Risks Worth Watching
Pricing erosion in mature biosimilar categories, particularly insulin biosimilars, will continue to pressure realisations. The pipeline molecules including Keytruda and Opdivo are among the most commercially promising in the plan, but the debt taken from the Viatris acquisition, though being actively reduced, remains a watch item, and any regulatory delay in key approvals can shift revenue timelines. ICRA, in its October 2025 rating review, noted that increasing competition and pricing pressure remain ongoing concerns. Currency risk also deserves mention: a substantial portion of revenue is denominated in U.S. dollars and euros, making consolidated rupee earnings sensitive to exchange rate movements.
The Road Ahead and Valuation
Biocon enters FY27 in a fundamentally different position from three years ago. The integration costs that obscured earnings are behind it. The commercial infrastructure across 120 countries is fully owned and operational, ready to absorb new launches without proportional cost increases. Biosimilar Denosumab has been launched in the U.S., generic Lenalidomide is commercialising, generic Semaglutide filings are progressing, and three high-value oncology biosimilars are in development targeting a combined reference drug market exceeding USD 40 billion.

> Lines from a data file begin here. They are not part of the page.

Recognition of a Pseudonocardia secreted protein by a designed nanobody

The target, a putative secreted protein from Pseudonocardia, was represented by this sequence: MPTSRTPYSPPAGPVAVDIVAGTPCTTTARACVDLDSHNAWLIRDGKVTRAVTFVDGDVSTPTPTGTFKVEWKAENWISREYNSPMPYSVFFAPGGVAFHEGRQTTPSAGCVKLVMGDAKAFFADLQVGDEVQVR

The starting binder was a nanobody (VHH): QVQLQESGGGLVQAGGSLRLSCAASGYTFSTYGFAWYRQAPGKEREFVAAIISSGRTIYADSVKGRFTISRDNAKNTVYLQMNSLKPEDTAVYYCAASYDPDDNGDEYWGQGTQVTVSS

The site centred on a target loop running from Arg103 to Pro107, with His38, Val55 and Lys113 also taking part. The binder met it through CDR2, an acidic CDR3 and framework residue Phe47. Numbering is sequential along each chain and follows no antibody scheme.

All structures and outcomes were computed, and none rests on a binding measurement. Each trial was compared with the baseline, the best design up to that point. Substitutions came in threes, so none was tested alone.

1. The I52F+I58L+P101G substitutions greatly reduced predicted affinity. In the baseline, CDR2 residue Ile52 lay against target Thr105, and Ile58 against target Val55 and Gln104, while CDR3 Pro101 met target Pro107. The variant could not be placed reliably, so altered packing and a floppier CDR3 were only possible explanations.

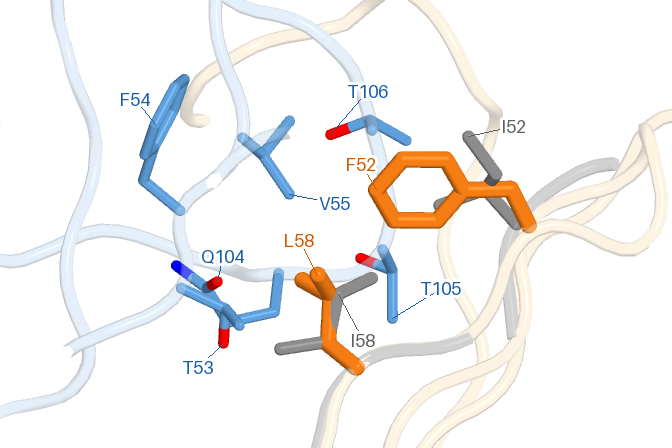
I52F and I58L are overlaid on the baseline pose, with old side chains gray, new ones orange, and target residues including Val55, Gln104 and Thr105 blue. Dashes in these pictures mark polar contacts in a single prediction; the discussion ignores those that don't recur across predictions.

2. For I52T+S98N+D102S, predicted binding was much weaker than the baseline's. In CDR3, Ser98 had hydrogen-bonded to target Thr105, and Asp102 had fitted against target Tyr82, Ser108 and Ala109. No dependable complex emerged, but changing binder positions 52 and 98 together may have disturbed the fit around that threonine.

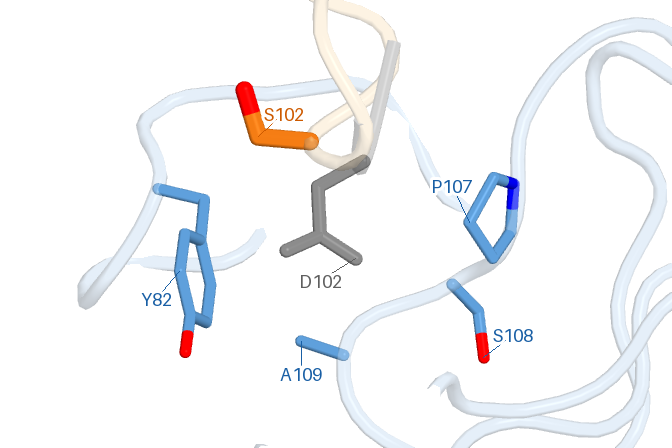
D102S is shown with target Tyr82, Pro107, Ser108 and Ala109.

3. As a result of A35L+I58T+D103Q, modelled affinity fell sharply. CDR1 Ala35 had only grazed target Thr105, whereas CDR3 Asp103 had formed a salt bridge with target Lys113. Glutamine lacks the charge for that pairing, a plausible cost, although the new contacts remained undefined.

Biocon should not be valued like a mature Dividend payer or a plain-vanilla pharma exporter. The investment case is built on operating and financial leverage from a fully integrated biosimilars platform, not on income. The dividend yield of 0.15 per cent is a token return and does not drive the thesis.
The key variable is whether FY27 begins to show cleaner earnings from that integrated platform. If it does, the market should attach greater value to the recurring commercial base. For investors already holding, the integration overhang has lifted. For those looking to enter, waiting two to three quarters for earnings clarity is the more prudent approach.